Le docteur était ému; il regarda l'ours, qui donnait des signes d'une agitation plus violente, comme s'il se fût senti menacé d'un danger prochain.

Au bout d'un quart d'heure, le phoque rampait sur la glace; il avait fait un détour à l'abri des gros blocs pour mieux tromper l'ours; il se trouvait alors à cinquante toises de lui. Celui-ci l'aperçut et se ramassa sur lui-même, cherchant pour ainsi dire à se dérober.

Hatteras imitait avec une profonde habileté les mouvements du phoque, et, s'il n'eût été prévenu, le docteur s'y fût certainement laissé prendre.

«C'est cela! c'est bien cela!» disait Johnson à voix basse.

L'amphibie, tout en gagnant du côté de l'animal, ne semblait pas l'apercevoir: il paraissait chercher une crevasse pour se replonger dans son élément.

L'ours, de son côté, tournant les glaçons, se dirigeait vers lui avec une prudence extrême; ses yeux enflammés respiraient la plus ardente convoitise; depuis un mois, deux mois peut-être, il jeûnait, et le hasard lui envoyait une proie assurée.

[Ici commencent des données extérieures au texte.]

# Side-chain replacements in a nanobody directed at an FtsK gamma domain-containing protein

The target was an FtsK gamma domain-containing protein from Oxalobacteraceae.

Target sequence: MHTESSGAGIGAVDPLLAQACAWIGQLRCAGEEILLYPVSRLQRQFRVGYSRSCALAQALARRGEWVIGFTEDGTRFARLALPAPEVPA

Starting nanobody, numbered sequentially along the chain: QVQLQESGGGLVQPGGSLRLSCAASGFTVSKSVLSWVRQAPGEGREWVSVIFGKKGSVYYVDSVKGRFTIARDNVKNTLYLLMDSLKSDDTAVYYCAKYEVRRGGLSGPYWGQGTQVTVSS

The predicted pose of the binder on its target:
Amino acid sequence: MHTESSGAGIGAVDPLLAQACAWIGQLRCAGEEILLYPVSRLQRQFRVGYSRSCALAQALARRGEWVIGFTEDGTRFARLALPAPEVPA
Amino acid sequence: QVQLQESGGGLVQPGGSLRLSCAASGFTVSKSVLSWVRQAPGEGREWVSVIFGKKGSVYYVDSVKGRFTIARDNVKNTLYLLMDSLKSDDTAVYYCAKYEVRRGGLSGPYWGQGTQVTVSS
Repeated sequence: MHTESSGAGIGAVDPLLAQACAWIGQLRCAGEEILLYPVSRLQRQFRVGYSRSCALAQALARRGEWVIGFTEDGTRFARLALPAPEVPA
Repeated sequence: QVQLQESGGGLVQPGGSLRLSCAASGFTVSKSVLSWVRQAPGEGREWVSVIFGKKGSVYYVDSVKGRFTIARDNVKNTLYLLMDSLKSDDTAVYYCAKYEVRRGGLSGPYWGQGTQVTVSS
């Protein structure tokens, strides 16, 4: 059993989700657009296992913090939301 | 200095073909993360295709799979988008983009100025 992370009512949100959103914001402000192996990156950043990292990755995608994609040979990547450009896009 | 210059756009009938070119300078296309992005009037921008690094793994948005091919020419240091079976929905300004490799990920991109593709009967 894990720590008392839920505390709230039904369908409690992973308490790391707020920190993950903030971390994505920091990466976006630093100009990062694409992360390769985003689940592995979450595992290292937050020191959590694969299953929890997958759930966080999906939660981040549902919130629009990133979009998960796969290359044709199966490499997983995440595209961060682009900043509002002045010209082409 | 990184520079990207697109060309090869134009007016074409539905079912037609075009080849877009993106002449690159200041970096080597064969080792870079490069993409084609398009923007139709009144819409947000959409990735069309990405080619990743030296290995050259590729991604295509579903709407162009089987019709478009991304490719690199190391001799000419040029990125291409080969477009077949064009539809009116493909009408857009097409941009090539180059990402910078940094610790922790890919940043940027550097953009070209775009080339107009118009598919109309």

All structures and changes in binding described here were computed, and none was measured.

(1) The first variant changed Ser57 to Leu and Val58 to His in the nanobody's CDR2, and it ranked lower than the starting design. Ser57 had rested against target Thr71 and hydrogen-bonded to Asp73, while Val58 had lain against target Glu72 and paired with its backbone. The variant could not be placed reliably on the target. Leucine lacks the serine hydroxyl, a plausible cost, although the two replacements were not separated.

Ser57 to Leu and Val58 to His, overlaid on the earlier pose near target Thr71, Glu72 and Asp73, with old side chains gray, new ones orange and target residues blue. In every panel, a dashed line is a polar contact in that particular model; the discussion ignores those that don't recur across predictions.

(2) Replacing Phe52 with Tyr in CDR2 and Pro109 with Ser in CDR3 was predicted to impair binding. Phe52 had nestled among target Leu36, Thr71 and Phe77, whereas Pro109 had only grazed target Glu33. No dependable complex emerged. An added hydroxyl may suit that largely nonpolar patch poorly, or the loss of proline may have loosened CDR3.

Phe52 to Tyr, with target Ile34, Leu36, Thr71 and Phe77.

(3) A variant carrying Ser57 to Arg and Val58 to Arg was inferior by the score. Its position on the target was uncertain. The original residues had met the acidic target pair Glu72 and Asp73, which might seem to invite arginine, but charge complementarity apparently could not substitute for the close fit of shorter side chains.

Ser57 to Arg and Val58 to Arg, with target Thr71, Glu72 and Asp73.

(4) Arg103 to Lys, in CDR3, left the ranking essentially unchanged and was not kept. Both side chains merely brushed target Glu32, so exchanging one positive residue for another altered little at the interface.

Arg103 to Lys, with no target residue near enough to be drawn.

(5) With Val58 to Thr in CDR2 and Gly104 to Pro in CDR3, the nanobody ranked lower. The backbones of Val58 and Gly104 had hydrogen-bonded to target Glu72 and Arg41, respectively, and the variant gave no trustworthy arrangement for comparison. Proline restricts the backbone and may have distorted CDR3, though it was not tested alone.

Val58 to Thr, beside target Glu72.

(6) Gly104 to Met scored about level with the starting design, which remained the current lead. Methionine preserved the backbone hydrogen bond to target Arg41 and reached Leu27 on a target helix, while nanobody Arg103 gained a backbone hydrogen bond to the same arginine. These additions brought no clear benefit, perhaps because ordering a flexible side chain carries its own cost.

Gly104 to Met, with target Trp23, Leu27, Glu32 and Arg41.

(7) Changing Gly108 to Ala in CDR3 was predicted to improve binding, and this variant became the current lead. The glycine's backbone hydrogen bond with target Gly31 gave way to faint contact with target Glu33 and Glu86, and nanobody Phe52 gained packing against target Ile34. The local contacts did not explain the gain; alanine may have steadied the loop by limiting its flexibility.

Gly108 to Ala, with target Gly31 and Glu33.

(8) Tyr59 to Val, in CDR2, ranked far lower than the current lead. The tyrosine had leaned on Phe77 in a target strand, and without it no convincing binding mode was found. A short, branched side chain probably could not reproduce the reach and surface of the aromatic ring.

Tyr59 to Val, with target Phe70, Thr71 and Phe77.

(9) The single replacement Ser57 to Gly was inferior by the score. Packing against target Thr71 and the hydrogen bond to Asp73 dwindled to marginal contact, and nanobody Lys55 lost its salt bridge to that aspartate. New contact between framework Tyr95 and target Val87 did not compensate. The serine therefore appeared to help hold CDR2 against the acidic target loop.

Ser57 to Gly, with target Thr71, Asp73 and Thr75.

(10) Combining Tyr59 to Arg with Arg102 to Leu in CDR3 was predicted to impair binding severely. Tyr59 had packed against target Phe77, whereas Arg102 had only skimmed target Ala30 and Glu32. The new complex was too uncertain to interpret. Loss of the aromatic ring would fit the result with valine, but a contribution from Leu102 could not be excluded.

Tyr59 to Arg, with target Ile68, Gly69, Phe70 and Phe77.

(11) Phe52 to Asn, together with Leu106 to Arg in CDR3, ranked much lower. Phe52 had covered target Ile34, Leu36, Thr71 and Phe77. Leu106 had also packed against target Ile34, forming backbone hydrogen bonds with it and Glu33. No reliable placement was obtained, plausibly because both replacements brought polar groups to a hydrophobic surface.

Le phoque ne fut bientôt plus qu'à dix pas de son ennemi; celui-ci se développa tout d'un coup, fit un bond gigantesque, et, stupéfait, épouvanté, s'arrêta à trois pas d'Hatteras, qui, rejetant en arrière sa peau de phoque, un genou en terre, le visait au coeur.

Le coup partit, et l'ours roula sur la glace.

«En avant! en avant!» s'écria le docteur.

Et, suivi de Johnson, il se précipita sur le théâtre du combat.

L'énorme bête s'était redressée, frappant l'air d'une patte, tandis que de l'autre elle arrachait une poignée de neige dont elle bouchait sa blessure.

Hatteras n'avait pas bronché: il attendait, son couteau à la main. Mais il avait bien visé, et frappé d'une balle sûre, avec une main qui ne tremblait pas; avant l'arrivée de ses compagnons, son couteau était plongé tout entier dans la gorge de l'animal, qui tombait pour ne plus se relever.

«Victoire! s'écria Johnson.

--Hurrah! Hatteras! hurrah!» fit le docteur.

Hatteras, nullement ému, regardait le corps gigantesque en se croisant les bras.

«A mon tour d'agir, dit Johnson; c'est bien d'avoir abattu ce gibier, mais il ne faut pas attendre que le froid l'ait durci comme une pierre; nos dents et nos couteaux n'y pourraient rien ensuite.»

Johnson alors commença par écorcher cette bête monstrueuse dont les dimensions atteignaient presque celles d'un boeuf; elle mesurait neuf pieds de longueur, sur six pieds de circonférence; deux énormes crocs longs de trois pouces sortaient de ses gencives.